• _About this task_: In the listing below, how many lines carry the word "predictions"? Reply with only the number.

• _Source records_:

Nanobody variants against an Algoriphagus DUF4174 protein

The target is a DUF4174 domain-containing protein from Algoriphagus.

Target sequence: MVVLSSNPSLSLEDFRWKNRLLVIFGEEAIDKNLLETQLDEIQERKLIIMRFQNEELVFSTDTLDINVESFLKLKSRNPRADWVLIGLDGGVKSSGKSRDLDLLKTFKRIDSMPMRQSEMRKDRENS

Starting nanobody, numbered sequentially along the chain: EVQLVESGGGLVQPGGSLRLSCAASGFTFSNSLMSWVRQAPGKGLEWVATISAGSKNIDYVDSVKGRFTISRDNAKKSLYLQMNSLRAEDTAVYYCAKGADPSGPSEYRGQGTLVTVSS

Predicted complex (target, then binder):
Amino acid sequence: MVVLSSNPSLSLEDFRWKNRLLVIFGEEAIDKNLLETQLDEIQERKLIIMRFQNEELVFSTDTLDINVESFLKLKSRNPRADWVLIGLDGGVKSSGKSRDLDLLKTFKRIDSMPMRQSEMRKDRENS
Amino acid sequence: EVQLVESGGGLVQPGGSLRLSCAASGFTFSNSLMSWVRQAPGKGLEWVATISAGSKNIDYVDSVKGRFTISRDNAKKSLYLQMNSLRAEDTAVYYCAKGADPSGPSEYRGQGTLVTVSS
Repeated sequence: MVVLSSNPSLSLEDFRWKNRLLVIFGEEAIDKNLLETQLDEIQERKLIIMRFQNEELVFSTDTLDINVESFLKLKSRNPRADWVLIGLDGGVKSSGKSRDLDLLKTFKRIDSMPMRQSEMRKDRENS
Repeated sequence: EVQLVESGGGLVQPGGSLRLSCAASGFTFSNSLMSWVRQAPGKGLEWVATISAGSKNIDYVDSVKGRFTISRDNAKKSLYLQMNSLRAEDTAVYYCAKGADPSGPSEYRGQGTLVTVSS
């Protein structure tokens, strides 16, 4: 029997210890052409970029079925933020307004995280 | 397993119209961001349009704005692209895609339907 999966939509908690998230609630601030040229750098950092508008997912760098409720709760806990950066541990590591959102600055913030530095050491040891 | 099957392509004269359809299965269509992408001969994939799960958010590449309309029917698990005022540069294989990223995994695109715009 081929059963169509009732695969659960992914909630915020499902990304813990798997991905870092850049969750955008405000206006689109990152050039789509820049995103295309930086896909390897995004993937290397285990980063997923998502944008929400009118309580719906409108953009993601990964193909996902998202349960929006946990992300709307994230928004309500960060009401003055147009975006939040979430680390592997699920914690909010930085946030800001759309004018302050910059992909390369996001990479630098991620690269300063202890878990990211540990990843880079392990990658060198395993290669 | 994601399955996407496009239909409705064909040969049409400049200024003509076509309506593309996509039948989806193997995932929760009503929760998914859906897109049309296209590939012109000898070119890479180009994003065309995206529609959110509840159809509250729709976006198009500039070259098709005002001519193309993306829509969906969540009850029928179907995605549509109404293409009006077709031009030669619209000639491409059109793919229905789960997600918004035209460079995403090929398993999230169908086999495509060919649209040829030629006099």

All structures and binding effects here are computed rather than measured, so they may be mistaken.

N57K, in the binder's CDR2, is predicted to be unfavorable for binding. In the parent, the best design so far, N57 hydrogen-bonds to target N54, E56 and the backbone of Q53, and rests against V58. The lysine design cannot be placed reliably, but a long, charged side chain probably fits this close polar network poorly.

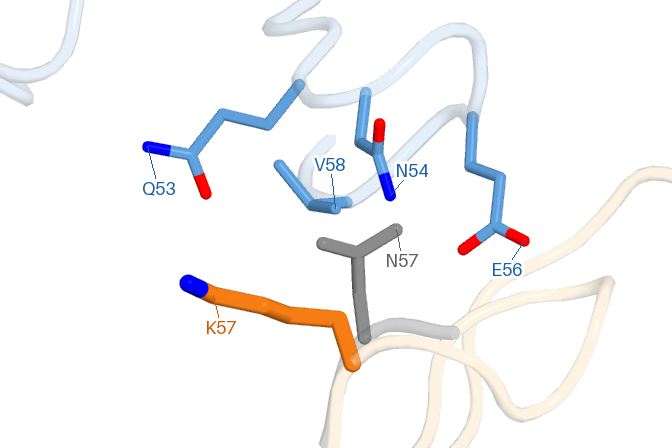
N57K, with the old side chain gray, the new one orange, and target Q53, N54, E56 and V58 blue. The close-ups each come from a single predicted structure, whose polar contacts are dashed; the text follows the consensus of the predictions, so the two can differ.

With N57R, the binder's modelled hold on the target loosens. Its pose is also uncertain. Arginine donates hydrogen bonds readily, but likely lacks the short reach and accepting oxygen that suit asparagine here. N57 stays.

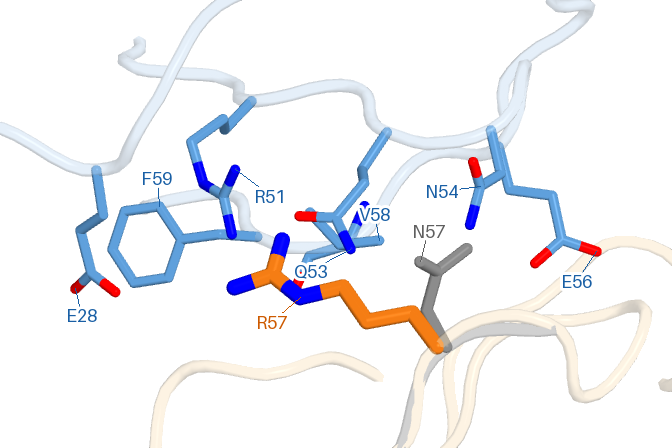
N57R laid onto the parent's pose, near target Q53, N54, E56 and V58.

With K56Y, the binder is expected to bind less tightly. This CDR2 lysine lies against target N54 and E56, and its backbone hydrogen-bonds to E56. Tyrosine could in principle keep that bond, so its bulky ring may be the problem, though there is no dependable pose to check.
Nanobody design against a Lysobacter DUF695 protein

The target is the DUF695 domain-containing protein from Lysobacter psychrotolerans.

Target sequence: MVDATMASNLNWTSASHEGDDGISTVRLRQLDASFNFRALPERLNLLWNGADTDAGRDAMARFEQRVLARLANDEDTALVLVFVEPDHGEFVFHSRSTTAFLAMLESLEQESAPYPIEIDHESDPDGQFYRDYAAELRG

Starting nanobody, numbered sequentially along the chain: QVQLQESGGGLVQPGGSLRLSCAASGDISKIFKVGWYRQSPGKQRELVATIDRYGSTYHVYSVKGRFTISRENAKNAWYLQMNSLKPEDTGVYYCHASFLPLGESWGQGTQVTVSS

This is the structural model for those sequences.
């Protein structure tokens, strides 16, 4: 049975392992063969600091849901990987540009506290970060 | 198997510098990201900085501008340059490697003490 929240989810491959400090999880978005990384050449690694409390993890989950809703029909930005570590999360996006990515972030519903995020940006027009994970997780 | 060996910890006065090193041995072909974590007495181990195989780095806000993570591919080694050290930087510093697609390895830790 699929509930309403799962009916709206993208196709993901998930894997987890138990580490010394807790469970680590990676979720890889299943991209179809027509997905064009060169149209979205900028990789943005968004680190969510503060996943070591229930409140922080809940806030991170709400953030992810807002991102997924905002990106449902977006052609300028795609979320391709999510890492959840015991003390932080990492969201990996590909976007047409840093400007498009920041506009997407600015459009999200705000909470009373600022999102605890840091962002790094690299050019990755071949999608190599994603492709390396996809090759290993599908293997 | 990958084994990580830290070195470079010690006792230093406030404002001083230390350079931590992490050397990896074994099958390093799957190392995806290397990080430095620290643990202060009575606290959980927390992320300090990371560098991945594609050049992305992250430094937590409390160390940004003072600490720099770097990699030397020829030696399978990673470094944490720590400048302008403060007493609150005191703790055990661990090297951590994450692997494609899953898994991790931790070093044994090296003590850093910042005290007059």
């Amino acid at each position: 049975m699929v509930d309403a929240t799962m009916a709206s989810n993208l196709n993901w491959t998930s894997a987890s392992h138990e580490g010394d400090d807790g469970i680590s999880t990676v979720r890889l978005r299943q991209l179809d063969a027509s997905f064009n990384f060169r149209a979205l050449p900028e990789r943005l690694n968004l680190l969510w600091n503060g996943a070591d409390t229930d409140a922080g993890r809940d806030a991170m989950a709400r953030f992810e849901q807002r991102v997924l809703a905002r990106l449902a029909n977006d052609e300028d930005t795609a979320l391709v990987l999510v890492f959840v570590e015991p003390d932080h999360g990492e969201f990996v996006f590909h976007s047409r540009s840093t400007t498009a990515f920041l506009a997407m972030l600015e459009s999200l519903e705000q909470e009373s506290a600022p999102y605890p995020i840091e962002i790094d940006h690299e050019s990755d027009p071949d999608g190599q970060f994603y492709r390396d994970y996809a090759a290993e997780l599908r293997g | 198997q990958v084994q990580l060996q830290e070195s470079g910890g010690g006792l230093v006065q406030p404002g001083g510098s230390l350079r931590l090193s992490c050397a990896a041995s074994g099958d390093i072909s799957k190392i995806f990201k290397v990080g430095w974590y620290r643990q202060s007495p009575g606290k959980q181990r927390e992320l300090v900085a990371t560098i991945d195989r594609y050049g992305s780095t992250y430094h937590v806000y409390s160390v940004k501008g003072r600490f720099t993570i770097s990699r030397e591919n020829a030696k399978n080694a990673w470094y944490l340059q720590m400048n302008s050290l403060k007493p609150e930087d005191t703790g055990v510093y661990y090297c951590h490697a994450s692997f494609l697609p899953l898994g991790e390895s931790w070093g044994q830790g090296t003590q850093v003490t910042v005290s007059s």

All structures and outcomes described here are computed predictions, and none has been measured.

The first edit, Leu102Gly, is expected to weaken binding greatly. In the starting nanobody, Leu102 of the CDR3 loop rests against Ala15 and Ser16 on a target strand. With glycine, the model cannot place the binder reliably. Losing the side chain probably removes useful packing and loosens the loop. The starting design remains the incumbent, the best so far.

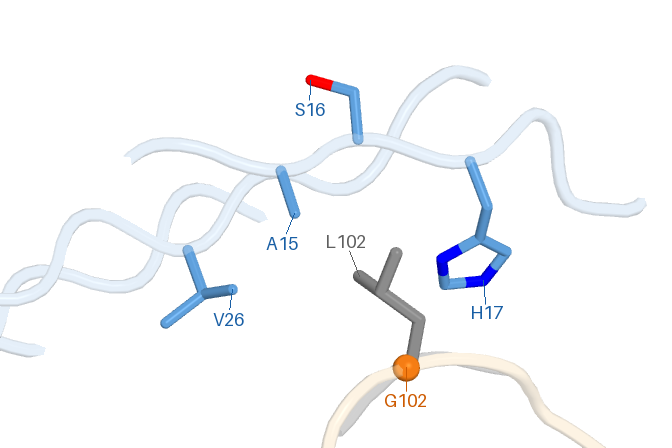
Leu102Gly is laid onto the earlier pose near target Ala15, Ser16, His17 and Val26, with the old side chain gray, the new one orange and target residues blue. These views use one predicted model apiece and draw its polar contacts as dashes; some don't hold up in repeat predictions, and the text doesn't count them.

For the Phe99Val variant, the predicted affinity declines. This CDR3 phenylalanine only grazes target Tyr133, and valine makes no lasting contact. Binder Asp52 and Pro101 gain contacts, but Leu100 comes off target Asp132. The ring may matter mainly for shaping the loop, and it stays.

• _Output of the task_: 3